Día del Periodista Boliviano

Editorial
El 10 de mayo de cada año se recuerda el Día del Periodista Boliviano, fecha en la que Mariano Melgarejo mandó a ejecutar en 1865 al periodista Cirilo Barragán por un artículo que molestó a su dictadura; aunque fue recién en 1938 que Germán Busch dispuso que el 10 de mayo se conmemorara tal jornada.
Y, bueno, ahora estamos en 2016 y los artículos de los periodistas siguen molestando al poder.
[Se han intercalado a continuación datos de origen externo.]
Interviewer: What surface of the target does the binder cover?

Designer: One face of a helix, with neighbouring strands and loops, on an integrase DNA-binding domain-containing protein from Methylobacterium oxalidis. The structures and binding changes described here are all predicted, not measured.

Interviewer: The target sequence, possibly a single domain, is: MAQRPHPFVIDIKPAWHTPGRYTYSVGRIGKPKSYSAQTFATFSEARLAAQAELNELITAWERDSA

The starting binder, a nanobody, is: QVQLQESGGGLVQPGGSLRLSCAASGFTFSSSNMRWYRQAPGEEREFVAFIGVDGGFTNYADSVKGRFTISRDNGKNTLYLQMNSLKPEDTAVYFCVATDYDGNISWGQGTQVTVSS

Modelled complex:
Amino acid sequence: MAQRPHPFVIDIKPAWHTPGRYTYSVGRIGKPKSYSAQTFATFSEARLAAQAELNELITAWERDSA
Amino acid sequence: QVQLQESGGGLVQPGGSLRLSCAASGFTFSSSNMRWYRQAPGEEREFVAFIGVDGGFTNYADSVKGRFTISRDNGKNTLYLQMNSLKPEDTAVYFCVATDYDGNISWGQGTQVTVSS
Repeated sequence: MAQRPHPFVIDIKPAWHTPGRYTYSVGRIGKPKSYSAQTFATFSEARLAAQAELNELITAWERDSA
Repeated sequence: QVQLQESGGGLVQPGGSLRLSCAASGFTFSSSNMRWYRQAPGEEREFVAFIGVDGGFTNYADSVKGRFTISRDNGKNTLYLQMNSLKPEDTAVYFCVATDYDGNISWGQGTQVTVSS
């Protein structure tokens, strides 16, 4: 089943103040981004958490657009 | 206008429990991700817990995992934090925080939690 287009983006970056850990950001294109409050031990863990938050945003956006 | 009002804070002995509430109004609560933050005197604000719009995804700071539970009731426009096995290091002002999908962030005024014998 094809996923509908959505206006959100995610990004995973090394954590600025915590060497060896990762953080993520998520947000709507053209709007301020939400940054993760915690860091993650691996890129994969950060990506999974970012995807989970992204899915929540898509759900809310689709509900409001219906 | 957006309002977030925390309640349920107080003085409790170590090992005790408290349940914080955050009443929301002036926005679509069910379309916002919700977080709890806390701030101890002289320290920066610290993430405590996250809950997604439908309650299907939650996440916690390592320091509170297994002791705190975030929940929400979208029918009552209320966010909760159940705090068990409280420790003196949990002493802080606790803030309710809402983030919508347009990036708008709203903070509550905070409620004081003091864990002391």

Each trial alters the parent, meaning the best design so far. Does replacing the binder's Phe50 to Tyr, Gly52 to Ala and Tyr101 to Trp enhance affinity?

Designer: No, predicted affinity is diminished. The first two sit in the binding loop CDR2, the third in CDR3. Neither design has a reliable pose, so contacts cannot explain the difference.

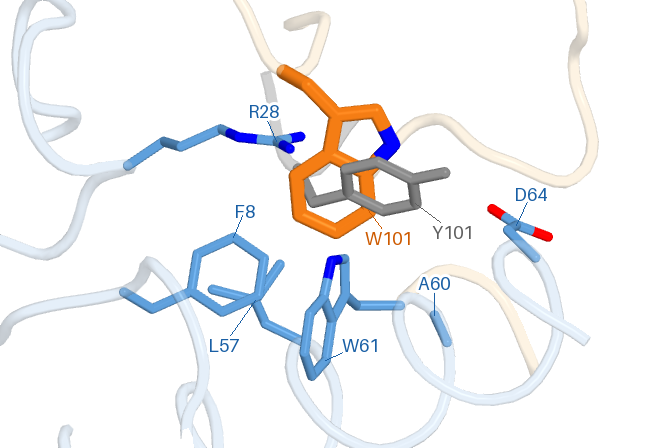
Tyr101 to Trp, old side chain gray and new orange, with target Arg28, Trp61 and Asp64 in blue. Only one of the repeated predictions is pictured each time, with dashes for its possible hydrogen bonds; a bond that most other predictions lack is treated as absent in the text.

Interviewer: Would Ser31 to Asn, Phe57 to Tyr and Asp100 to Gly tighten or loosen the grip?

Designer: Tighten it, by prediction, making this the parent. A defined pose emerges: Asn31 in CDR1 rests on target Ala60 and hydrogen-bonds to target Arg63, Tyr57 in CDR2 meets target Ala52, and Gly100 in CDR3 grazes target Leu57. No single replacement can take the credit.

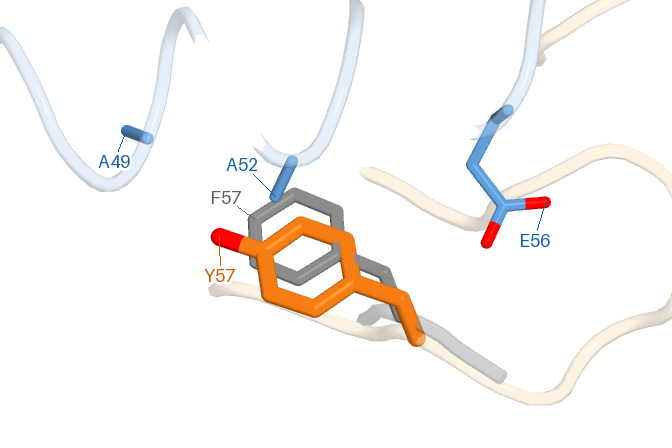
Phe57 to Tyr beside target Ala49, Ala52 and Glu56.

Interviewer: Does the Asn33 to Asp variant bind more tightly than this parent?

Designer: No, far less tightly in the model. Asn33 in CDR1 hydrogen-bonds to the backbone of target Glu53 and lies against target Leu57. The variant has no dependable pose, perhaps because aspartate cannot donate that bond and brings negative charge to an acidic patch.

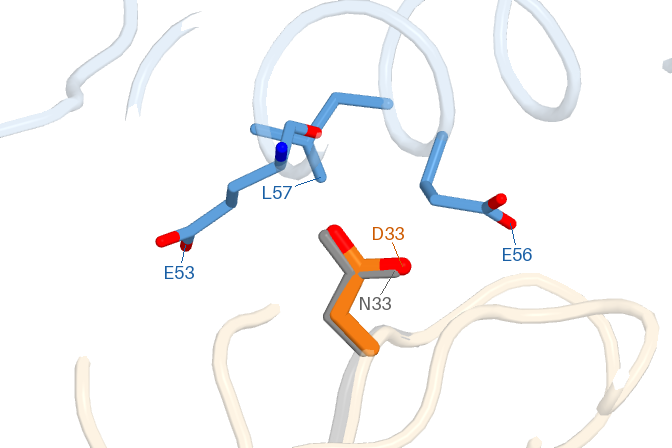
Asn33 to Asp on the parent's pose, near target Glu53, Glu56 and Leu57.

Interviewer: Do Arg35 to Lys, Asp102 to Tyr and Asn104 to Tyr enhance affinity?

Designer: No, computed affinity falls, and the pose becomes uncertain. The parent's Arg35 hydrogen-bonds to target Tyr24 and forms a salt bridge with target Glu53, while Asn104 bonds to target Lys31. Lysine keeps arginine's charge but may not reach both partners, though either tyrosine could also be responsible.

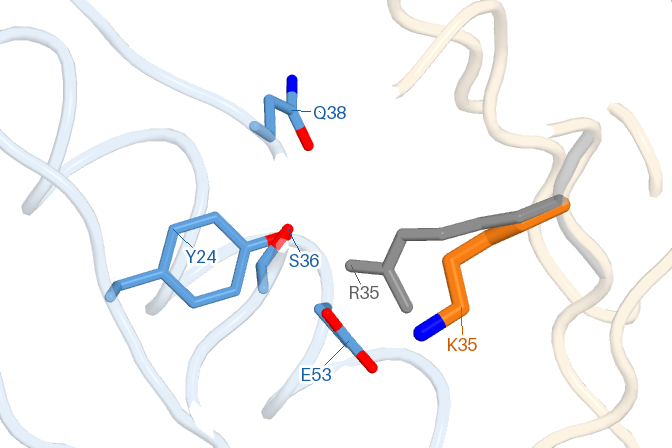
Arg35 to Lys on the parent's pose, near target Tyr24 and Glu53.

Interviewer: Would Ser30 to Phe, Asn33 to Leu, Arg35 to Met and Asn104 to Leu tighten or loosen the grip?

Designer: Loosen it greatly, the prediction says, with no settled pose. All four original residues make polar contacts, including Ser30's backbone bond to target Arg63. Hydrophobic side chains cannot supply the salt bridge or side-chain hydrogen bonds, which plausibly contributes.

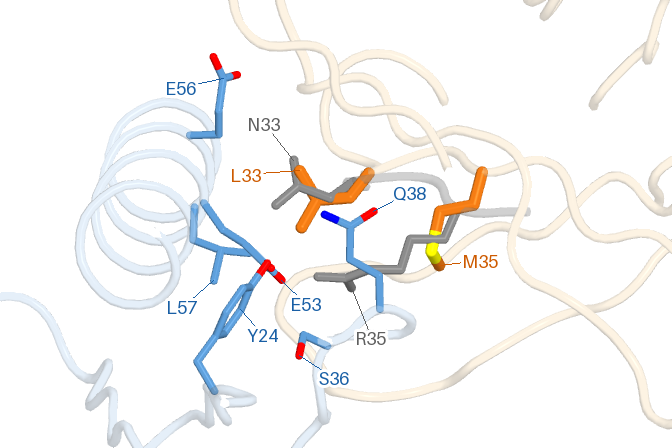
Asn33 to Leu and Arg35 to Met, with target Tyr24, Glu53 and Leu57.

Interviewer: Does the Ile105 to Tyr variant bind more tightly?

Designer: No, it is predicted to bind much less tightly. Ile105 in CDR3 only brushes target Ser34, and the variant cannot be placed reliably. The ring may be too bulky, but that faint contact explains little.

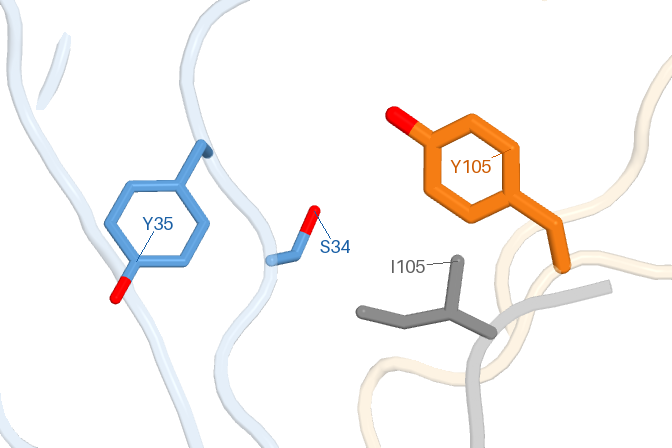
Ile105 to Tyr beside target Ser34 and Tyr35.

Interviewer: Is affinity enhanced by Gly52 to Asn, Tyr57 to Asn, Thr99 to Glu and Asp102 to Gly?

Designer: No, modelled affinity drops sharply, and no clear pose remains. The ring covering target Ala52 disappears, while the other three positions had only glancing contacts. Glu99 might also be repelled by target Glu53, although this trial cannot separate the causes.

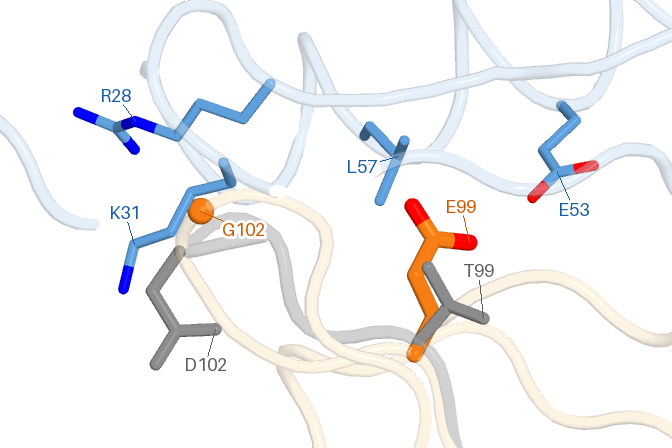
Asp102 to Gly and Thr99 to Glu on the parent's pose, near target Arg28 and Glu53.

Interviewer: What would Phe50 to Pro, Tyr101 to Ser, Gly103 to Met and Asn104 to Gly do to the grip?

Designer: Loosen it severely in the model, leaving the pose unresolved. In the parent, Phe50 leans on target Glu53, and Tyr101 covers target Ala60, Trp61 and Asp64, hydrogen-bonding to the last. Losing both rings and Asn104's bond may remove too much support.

Pero en ese escenario, hoy hay de todo: están quienes realizan una labor de fiscalización, tratando de incluir a la parte y la contraparte; están los que ya no le ven casi nada bueno al Gobierno; están los que del otro extremo defienden totalmente al poder sin pensarlo dos veces y, para ello, la contraparte es cuento o se la pone en los últimos párrafos para que, mejor, no se la vea, y en las redes sociales también hay de todo.
Por si tal escenario confuso no fuera suficiente, ahí también están los grandes temas que en el caso de los medios tradicionales pasan a ser vivencia cotidiana: a la gente pareciera interesarle cada vez más la información vinculada a hechos de sangre y cada vez menos la destinada a temas económicos o políticos.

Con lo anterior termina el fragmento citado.